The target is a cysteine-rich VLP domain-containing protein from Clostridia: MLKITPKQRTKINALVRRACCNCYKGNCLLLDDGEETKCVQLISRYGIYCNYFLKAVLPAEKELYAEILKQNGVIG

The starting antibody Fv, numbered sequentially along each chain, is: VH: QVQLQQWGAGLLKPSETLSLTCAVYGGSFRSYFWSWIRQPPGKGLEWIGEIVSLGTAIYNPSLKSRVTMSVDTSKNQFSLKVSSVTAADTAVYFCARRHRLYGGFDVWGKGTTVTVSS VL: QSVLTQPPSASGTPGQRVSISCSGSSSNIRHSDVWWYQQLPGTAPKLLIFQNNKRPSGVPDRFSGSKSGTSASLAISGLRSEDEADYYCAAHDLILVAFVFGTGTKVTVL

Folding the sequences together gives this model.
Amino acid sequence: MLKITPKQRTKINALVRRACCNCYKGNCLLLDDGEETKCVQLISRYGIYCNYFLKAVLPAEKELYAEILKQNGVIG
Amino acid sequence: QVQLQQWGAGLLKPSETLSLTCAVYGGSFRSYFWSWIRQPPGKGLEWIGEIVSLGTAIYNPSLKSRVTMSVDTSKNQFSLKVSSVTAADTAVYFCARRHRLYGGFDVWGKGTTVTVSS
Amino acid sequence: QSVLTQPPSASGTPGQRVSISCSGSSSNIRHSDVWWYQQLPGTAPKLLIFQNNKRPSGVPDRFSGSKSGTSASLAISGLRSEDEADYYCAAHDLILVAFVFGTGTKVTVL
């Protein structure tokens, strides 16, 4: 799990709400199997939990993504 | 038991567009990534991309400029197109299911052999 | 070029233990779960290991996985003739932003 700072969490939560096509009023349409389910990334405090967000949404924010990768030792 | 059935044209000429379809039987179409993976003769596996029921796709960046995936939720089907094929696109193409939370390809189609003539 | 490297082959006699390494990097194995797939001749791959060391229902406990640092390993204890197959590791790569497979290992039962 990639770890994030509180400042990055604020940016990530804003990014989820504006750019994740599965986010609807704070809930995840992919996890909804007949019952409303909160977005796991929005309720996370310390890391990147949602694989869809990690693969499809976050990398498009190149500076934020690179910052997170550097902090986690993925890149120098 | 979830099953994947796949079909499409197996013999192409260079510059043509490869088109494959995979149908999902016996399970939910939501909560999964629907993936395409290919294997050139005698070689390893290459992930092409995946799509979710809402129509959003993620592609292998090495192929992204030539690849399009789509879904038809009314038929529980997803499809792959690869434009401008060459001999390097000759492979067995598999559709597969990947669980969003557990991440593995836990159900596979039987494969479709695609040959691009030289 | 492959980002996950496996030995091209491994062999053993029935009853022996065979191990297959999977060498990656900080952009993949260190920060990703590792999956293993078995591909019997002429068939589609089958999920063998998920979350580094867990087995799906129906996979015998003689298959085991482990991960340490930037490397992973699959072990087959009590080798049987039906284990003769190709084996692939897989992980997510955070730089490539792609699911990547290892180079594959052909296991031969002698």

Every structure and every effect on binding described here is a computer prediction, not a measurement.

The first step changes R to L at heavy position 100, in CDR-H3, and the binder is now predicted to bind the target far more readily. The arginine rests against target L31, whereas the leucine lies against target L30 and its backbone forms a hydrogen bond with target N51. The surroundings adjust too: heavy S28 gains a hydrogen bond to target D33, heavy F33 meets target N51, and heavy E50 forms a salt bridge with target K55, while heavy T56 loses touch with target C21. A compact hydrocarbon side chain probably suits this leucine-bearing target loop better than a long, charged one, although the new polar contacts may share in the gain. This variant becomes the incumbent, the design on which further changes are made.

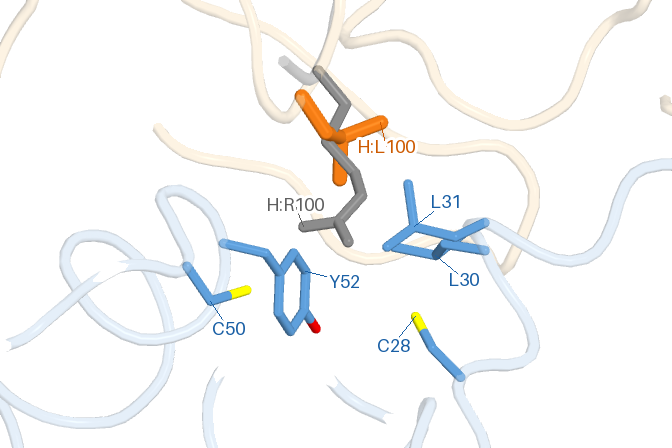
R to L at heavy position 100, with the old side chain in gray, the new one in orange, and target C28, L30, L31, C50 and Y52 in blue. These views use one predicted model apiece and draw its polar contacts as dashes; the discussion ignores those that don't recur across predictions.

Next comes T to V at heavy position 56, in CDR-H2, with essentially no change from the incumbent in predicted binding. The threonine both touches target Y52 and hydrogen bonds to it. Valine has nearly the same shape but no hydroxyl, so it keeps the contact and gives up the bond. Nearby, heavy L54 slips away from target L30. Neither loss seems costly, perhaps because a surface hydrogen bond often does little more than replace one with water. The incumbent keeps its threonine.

━━━━━━━━

**Task to carry out**: In the copy, every entry must appear exactly as written, and no picture may appear.

**Response for this exercise**:
The target is a cysteine-rich VLP domain-containing protein from Clostridia: MLKITPKQRTKINALVRRACCNCYKGNCLLLDDGEETKCVQLISRYGIYCNYFLKAVLPAEKELYAEILKQNGVIG

The starting antibody Fv, numbered sequentially along each chain, is: VH: QVQLQQWGAGLLKPSETLSLTCAVYGGSFRSYFWSWIRQPPGKGLEWIGEIVSLGTAIYNPSLKSRVTMSVDTSKNQFSLKVSSVTAADTAVYFCARRHRLYGGFDVWGKGTTVTVSS VL: QSVLTQPPSASGTPGQRVSISCSGSSSNIRHSDVWWYQQLPGTAPKLLIFQNNKRPSGVPDRFSGSKSGTSASLAISGLRSEDEADYYCAAHDLILVAFVFGTGTKVTVL

Folding the sequences together gives this model.
Amino acid sequence: MLKITPKQRTKINALVRRACCNCYKGNCLLLDDGEETKCVQLISRYGIYCNYFLKAVLPAEKELYAEILKQNGVIG
Amino acid sequence: QVQLQQWGAGLLKPSETLSLTCAVYGGSFRSYFWSWIRQPPGKGLEWIGEIVSLGTAIYNPSLKSRVTMSVDTSKNQFSLKVSSVTAADTAVYFCARRHRLYGGFDVWGKGTTVTVSS
Amino acid sequence: QSVLTQPPSASGTPGQRVSISCSGSSSNIRHSDVWWYQQLPGTAPKLLIFQNNKRPSGVPDRFSGSKSGTSASLAISGLRSEDEADYYCAAHDLILVAFVFGTGTKVTVL
């Protein structure tokens, strides 16, 4: 799990709400199997939990993504 | 038991567009990534991309400029197109299911052999 | 070029233990779960290991996985003739932003 700072969490939560096509009023349409389910990334405090967000949404924010990768030792 | 059935044209000429379809039987179409993976003769596996029921796709960046995936939720089907094929696109193409939370390809189609003539 | 490297082959006699390494990097194995797939001749791959060391229902406990640092390993204890197959590791790569497979290992039962 990639770890994030509180400042990055604020940016990530804003990014989820504006750019994740599965986010609807704070809930995840992919996890909804007949019952409303909160977005796991929005309720996370310390890391990147949602694989869809990690693969499809976050990398498009190149500076934020690179910052997170550097902090986690993925890149120098 | 979830099953994947796949079909499409197996013999192409260079510059043509490869088109494959995979149908999902016996399970939910939501909560999964629907993936395409290919294997050139005698070689390893290459992930092409995946799509979710809402129509959003993620592609292998090495192929992204030539690849399009789509879904038809009314038929529980997803499809792959690869434009401008060459001999390097000759492979067995598999559709597969990947669980969003557990991440593995836990159900596979039987494969479709695609040959691009030289 | 492959980002996950496996030995091209491994062999053993029935009853022996065979191990297959999977060498990656900080952009993949260190920060990703590792999956293993078995591909019997002429068939589609089958999920063998998920979350580094867990087995799906129906996979015998003689298959085991482990991960340490930037490397992973699959072990087959009590080798049987039906284990003769190709084996692939897989992980997510955070730089490539792609699911990547290892180079594959052909296991031969002698």

Every structure and every effect on binding described here is a computer prediction, not a measurement.

The first step changes R to L at heavy position 100, in CDR-H3, and the binder is now predicted to bind the target far more readily. The arginine rests against target L31, whereas the leucine lies against target L30 and its backbone forms a hydrogen bond with target N51. The surroundings adjust too: heavy S28 gains a hydrogen bond to target D33, heavy F33 meets target N51, and heavy E50 forms a salt bridge with target K55, while heavy T56 loses touch with target C21. A compact hydrocarbon side chain probably suits this leucine-bearing target loop better than a long, charged one, although the new polar contacts may share in the gain. This variant becomes the incumbent, the design on which further changes are made.

R to L at heavy position 100, with the old side chain in gray, the new one in orange, and target C28, L30, L31, C50 and Y52 in blue. These views use one predicted model apiece and draw its polar contacts as dashes; the discussion ignores those that don't recur across predictions.

Next comes T to V at heavy position 56, in CDR-H2, with essentially no change from the incumbent in predicted binding. The threonine both touches target Y52 and hydrogen bonds to it. Valine has nearly the same shape but no hydroxyl, so it keeps the contact and gives up the bond. Nearby, heavy L54 slips away from target L30. Neither loss seems costly, perhaps because a surface hydrogen bond often does little more than replace one with water. The incumbent keeps its threonine.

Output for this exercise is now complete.